Station2Radar: query conditioned gaussian splatting for precipitation field

The paper proposes Query-Conditioned Gaussian Splatting (QCGS), a novel framework that fuses sparse weather station data with satellite imagery to efficiently generate high-resolution precipitation fields by selectively rendering only rainfall regions, achieving over 50% improvement in RMSE compared to conventional products.

Doyi Kim, Minseok Seo, Changick Kim

Published 2026-03-03
📖 4 min read☕ Coffee break read

Imagine you are trying to draw a perfect map of where it is raining across a whole country. You have three sources of information, but each one has a major flaw:

  1. The Weather Stations (The "Spots"): You have thousands of people standing on street corners with rain gauges. They are 100% accurate about the rain right where they are standing, but they are scattered far apart. If you try to draw a map using only their dots, you'd have to guess what's happening in the empty spaces between them.
  2. The Satellite (The "Fuzzy Photo"): You have a giant camera in space taking pictures of the clouds. It sees everything at once, but the picture is a bit blurry. It can tell you "it looks like rain here," but it can't tell you exactly how much rain is falling.
  3. The Radar (The "Gold Standard"): This is the super-accurate, high-definition radar used by meteorologists. It sees the rain perfectly. But, it's incredibly expensive to build and maintain, and it only works in certain countries (like the US and Europe). Many parts of the world don't have it.

The Problem:
For a long time, if you wanted a detailed rain map, you had to rely on the expensive Radar. If you didn't have Radar, you had to guess the rain between the weather stations (which made the map look blurry and smooth, like a watercolor painting) or rely on the fuzzy satellite photo (which was often wrong about the intensity).
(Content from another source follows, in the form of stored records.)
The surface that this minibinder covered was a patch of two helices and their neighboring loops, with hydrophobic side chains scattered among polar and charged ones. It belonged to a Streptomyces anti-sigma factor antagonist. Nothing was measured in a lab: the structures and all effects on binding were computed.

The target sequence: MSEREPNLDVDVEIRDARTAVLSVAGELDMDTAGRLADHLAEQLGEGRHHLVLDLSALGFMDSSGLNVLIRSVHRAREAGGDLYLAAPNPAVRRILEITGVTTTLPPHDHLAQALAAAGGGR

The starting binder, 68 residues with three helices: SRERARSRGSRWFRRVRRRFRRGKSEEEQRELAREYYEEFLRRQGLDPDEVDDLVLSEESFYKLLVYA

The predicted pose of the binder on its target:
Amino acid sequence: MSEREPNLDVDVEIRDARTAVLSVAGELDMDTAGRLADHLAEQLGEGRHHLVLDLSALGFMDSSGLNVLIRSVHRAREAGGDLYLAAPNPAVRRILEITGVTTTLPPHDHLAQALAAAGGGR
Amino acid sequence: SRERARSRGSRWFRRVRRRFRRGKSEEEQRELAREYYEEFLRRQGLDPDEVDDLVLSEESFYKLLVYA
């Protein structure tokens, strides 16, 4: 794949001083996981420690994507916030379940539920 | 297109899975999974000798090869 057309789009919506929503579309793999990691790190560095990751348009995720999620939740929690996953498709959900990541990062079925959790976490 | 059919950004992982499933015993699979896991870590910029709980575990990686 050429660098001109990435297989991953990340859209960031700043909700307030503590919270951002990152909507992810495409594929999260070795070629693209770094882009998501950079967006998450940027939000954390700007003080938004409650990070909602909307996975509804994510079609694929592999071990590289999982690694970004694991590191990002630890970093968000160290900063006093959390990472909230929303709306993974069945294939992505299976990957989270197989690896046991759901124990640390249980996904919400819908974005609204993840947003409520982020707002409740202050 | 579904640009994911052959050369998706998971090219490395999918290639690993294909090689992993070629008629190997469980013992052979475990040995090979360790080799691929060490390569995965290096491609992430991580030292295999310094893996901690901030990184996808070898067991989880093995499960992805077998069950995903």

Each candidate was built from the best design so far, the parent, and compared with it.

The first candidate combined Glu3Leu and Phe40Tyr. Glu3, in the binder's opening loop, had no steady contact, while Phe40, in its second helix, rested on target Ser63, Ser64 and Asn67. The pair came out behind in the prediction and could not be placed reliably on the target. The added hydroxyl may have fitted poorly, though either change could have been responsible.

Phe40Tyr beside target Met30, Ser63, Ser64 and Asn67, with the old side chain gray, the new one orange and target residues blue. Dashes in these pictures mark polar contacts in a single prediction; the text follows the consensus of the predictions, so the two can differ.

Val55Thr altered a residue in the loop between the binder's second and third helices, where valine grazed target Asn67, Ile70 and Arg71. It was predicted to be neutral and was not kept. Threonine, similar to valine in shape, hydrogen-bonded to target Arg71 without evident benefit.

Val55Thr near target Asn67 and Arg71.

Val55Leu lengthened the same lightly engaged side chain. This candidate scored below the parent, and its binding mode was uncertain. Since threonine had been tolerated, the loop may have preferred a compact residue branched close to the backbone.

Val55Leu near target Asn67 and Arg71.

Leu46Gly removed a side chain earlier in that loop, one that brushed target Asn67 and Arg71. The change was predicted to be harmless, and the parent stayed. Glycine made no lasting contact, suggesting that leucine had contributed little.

The Solution: "Query-Conditioned Gaussian Splatting" (QCGS)
The authors of this paper created a new AI system called QCGS. Think of it as a smart, magical paintbrush that combines the best of the weather stations and the satellite to create a perfect rain map without needing a Radar.

Here is how it works, using a simple analogy:

1. The "Smart Dots" (Instead of Blurry Smears)
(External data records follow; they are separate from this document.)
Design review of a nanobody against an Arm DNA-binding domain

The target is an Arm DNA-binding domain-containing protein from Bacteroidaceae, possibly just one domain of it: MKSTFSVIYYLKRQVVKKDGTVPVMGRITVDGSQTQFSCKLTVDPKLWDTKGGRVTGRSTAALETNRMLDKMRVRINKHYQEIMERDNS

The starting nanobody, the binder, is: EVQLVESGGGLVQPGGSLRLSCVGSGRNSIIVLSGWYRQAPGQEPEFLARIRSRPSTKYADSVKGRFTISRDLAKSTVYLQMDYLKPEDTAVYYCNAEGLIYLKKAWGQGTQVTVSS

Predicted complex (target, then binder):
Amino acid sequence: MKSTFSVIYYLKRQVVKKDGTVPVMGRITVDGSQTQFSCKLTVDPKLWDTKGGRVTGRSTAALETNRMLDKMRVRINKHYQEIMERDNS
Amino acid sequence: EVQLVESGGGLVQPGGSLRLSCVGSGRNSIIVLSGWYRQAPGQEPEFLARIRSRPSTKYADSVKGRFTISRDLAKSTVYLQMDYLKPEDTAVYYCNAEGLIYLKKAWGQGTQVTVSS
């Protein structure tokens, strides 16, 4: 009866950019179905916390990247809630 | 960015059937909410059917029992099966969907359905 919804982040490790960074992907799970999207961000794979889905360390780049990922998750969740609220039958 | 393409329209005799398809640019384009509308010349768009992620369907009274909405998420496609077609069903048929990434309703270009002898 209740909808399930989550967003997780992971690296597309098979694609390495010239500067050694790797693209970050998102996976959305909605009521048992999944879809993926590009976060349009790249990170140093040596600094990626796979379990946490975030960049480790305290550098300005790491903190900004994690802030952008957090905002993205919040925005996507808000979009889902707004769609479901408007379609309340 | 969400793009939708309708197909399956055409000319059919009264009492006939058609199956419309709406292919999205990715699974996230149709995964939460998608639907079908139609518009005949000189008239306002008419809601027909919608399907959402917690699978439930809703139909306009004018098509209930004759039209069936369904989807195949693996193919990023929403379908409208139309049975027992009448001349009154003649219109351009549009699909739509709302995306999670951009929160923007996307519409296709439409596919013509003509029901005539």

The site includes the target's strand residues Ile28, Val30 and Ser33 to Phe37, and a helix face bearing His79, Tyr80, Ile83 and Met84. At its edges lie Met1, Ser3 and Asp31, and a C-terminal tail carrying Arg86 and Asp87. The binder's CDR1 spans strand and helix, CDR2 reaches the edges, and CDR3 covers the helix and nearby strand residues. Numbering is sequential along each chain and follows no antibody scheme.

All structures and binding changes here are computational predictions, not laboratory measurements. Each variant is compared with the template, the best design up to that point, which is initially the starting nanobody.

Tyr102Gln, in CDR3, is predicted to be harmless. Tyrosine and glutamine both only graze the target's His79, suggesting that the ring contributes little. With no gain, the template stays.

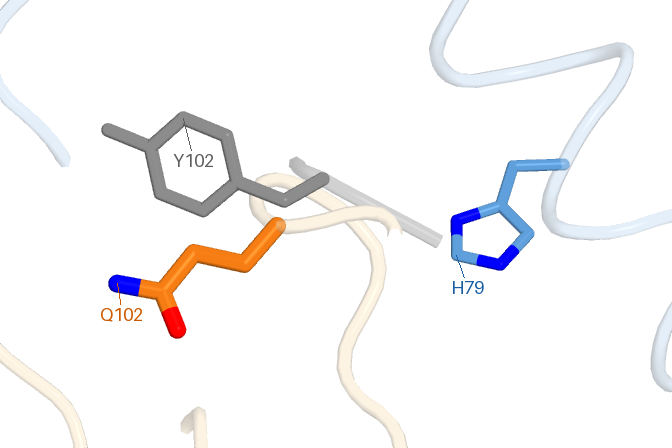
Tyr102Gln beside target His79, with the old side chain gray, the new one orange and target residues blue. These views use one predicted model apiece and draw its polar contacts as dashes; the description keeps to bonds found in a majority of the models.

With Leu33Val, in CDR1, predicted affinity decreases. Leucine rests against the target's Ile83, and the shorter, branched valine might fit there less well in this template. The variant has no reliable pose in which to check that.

Traditional methods try to fill the gaps between weather stations by drawing a big, soft, blurry circle around each station. If two stations are far apart, the circles overlap and create a muddy, indistinct mess.

QCGS does something different. It treats every raindrop not as a blurry smear, but as a sharp, 3D "blob" of paint (a Gaussian).

  • The Satellite tells the AI where the clouds are likely to be.
  • The Weather Stations tell the AI exactly how hard it is raining at specific spots.
  • The AI places these sharp "paint blobs" only where it thinks rain is actually happening. It ignores the dry areas completely.

2. The "Spotlight" Effect (Selective Rendering)

Imagine you are in a dark room with a flashlight.

  • Old methods try to light up the entire room at once, even the empty corners where no one is standing. This wastes energy and time.
  • QCGS is like a spotlight. It only shines the light on the specific spots where it thinks rain is falling. It asks, "Is it raining here?" If the answer is no, it doesn't waste any time calculating it. This makes it incredibly fast and efficient.

3. The "Infinite Zoom" (Resolution-Free)

Most computer maps are like a digital photo made of pixels. If you zoom in too far, it gets blocky and pixelated.
QCGS is like a vector drawing or a mathematical formula. Because it builds the rain map out of mathematical "blobs" rather than fixed pixels, you can zoom in as close as you want. You can ask for a rain map of a whole city, or just a single street corner, and the AI will generate a crisp, high-definition answer instantly.

Why is this a Big Deal?

  • It's Cheaper: You don't need expensive Radar networks. You just need a satellite and some weather stations (which almost every country has).
  • It's Sharper: It captures the jagged, messy edges of real storms much better than old methods, which tend to smooth everything out.
  • It's Accurate: In tests, this new method was 50% more accurate than the standard global rain maps used by scientists today.

In a nutshell:
The authors took the "dots" from weather stations and the "big picture" from satellites, and used a new AI technique (borrowed from video game graphics) to stitch them together. The result is a rain map that is sharp, fast, and works anywhere in the world, even without expensive Radar equipment. It's like upgrading from a blurry, hand-drawn sketch to a high-definition, real-time video of the rain.